**INPUT**:
/---

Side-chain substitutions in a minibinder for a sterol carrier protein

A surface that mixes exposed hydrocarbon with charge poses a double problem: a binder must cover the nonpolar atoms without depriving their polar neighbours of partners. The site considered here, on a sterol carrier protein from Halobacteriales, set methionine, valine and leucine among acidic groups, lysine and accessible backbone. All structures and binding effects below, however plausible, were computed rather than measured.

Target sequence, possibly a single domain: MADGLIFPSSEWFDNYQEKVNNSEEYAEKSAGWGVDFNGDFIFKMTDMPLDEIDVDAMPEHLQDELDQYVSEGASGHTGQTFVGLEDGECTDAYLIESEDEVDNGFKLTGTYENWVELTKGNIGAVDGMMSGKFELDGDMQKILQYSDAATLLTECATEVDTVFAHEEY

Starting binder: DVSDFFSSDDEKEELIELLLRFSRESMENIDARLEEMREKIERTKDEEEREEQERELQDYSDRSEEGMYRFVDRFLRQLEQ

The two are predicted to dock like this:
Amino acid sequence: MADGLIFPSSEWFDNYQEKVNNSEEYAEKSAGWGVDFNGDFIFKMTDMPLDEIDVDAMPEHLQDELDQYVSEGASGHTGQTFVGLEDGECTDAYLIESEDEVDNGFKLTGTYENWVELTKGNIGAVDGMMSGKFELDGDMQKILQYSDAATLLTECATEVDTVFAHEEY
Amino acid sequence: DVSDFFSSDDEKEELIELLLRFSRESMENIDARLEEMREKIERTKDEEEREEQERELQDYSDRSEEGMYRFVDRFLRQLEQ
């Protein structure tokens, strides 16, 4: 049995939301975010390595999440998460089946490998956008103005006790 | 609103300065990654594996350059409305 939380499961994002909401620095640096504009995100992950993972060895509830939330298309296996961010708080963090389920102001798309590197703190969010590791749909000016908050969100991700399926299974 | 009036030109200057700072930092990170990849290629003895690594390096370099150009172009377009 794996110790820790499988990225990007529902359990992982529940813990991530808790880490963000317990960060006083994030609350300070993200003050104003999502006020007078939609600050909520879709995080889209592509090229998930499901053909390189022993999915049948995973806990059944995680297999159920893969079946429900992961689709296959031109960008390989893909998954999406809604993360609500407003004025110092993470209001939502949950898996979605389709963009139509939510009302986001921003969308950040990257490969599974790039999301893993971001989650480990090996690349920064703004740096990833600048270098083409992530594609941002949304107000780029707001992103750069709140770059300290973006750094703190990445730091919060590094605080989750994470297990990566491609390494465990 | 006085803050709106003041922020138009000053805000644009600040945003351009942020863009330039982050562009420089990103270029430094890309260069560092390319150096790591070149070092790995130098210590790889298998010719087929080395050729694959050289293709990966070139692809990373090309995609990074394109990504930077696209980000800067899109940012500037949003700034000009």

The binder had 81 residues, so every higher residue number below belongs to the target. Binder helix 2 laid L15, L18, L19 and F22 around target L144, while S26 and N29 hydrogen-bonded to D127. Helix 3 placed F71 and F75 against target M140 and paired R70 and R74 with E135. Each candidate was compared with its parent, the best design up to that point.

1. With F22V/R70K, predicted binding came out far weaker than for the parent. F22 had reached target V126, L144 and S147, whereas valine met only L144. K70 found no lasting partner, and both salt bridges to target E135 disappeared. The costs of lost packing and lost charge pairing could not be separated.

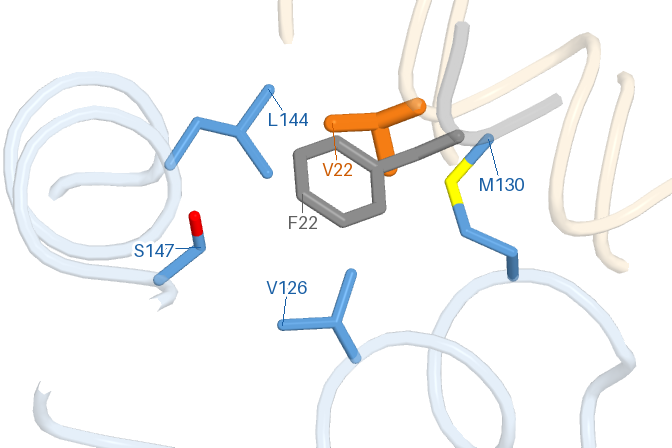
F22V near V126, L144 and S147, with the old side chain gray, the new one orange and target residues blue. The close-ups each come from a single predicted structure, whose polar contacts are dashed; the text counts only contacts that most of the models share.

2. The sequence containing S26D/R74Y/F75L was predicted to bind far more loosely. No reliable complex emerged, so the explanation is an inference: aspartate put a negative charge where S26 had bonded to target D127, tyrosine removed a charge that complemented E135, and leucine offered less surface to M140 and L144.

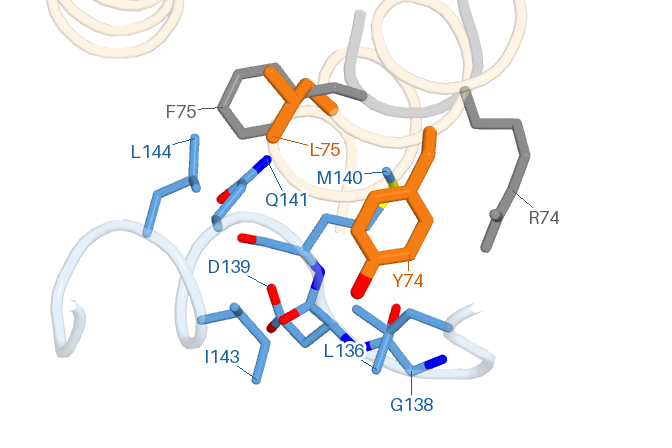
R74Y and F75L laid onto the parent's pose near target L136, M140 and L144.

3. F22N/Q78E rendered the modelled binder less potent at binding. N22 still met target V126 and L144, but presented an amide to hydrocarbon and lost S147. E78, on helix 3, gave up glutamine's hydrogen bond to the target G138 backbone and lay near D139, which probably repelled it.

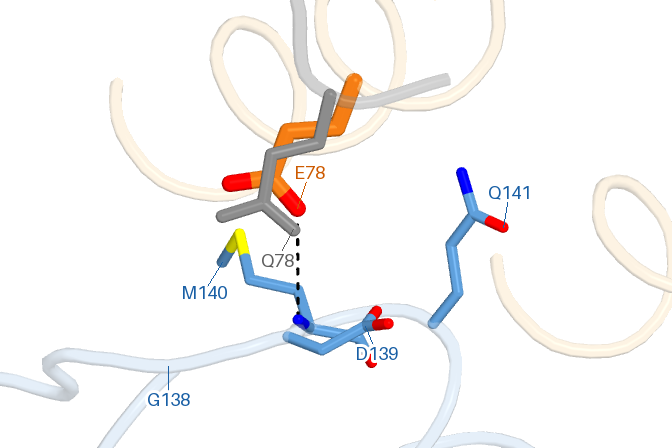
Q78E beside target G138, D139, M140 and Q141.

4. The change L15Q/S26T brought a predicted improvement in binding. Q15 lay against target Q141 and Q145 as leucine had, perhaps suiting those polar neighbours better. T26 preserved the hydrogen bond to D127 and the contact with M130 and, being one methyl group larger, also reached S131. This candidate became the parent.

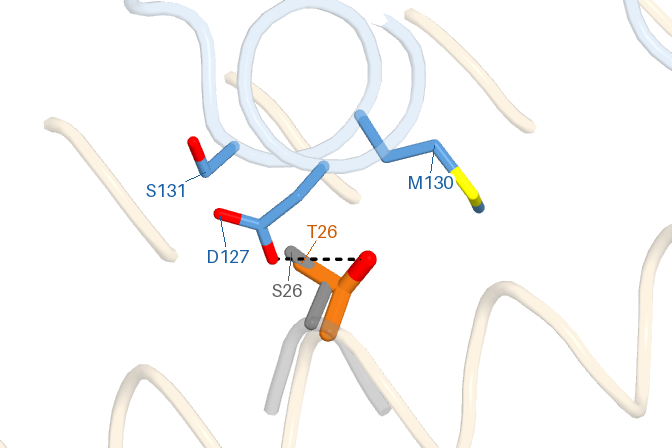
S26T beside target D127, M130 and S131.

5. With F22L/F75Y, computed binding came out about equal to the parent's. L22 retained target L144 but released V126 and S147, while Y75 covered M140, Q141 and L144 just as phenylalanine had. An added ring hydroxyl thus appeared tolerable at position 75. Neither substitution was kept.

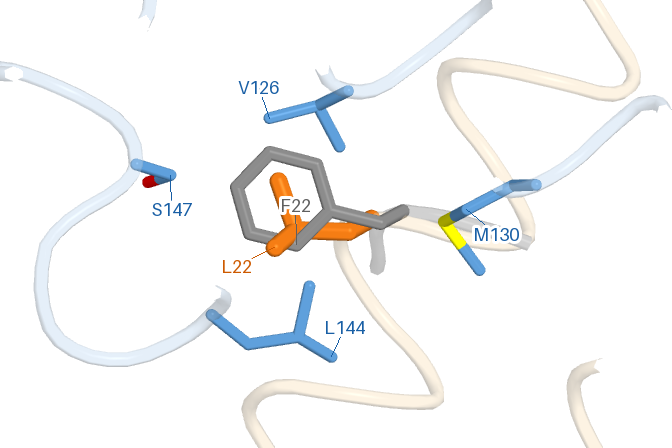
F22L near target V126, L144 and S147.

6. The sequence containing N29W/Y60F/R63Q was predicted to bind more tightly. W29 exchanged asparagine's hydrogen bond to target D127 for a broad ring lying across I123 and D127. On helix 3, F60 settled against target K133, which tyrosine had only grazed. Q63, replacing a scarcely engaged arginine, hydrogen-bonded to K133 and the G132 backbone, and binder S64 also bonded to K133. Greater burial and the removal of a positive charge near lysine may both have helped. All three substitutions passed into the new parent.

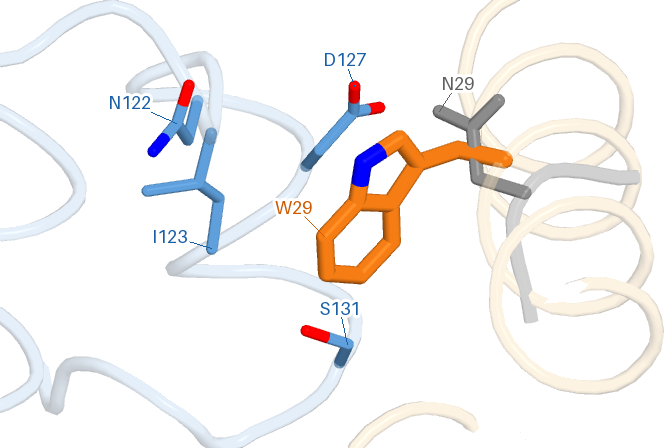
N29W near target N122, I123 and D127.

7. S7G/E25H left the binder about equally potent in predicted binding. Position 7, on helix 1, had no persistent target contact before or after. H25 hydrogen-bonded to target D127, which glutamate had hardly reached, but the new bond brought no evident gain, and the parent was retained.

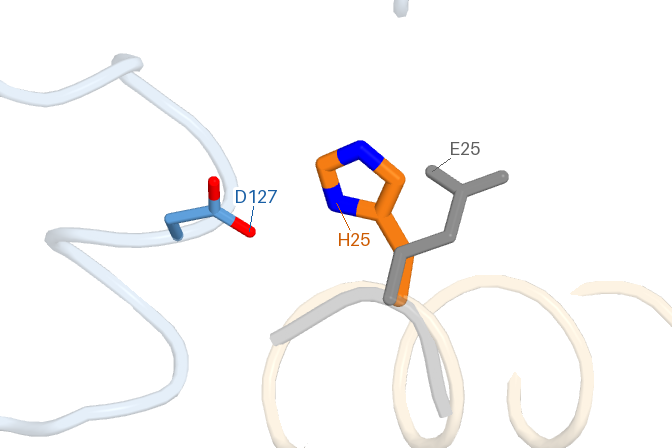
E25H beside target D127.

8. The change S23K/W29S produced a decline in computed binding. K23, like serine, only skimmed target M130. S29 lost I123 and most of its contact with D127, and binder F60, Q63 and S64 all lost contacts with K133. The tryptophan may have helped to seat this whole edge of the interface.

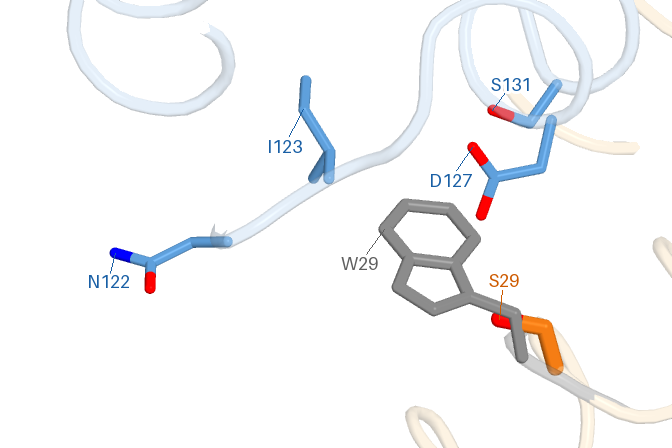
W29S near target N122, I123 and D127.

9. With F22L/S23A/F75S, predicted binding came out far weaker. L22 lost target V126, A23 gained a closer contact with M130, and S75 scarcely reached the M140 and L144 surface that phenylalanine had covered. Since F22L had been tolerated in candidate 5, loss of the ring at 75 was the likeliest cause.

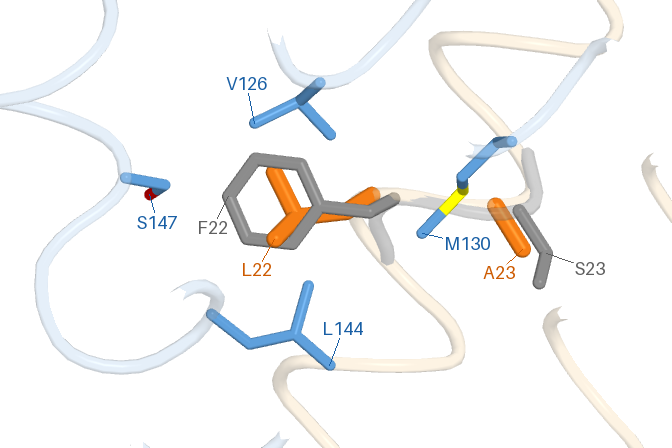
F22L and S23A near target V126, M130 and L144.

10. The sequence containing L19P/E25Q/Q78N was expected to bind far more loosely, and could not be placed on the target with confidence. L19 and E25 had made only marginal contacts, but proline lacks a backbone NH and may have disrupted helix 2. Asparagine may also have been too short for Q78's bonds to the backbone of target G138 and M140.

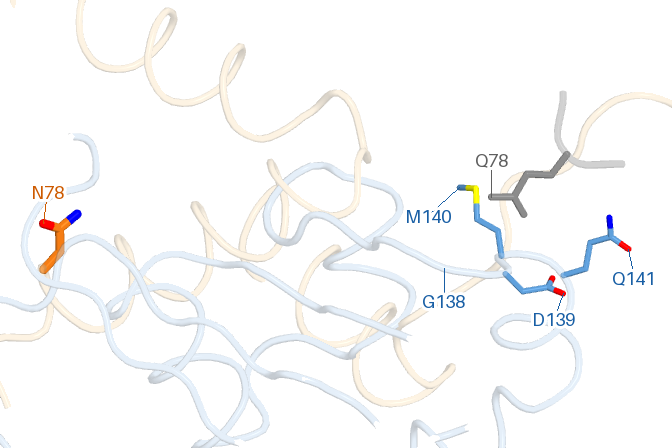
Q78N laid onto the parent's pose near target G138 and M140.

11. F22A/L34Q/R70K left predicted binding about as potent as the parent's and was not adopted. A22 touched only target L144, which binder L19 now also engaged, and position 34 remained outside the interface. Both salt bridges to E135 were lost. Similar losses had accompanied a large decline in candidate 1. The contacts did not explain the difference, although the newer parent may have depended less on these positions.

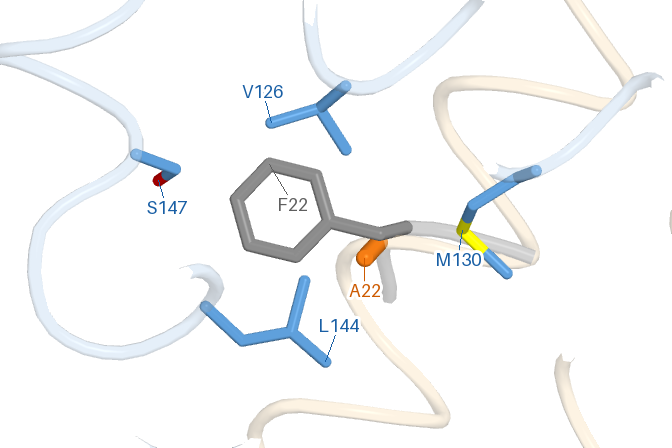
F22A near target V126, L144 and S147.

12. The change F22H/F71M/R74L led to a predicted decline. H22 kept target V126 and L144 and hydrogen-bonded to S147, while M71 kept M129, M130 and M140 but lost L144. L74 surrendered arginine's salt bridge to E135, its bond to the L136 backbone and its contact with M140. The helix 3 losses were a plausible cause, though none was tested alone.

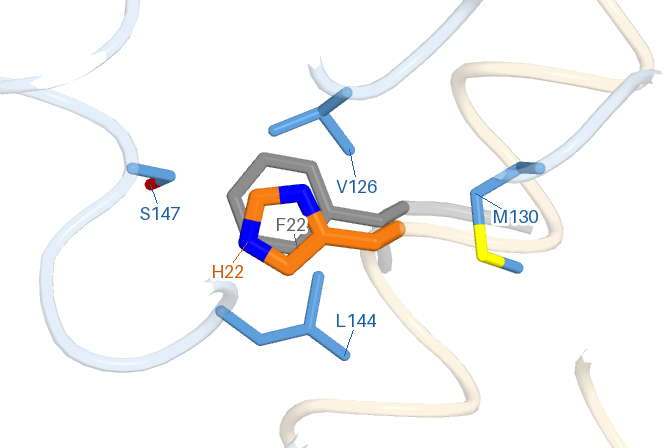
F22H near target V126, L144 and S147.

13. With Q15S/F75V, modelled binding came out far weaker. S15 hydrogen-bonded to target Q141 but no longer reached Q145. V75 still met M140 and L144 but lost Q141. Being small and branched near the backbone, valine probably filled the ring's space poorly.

\---

**WHAT TO PRODUCE**: Find and copy each line above that includes the string "onto".

**RESPONSE BOX**:
R74Y and F75L laid onto the parent's pose near target L136, M140 and L144.
Q78N laid onto the parent's pose near target G138 and M140.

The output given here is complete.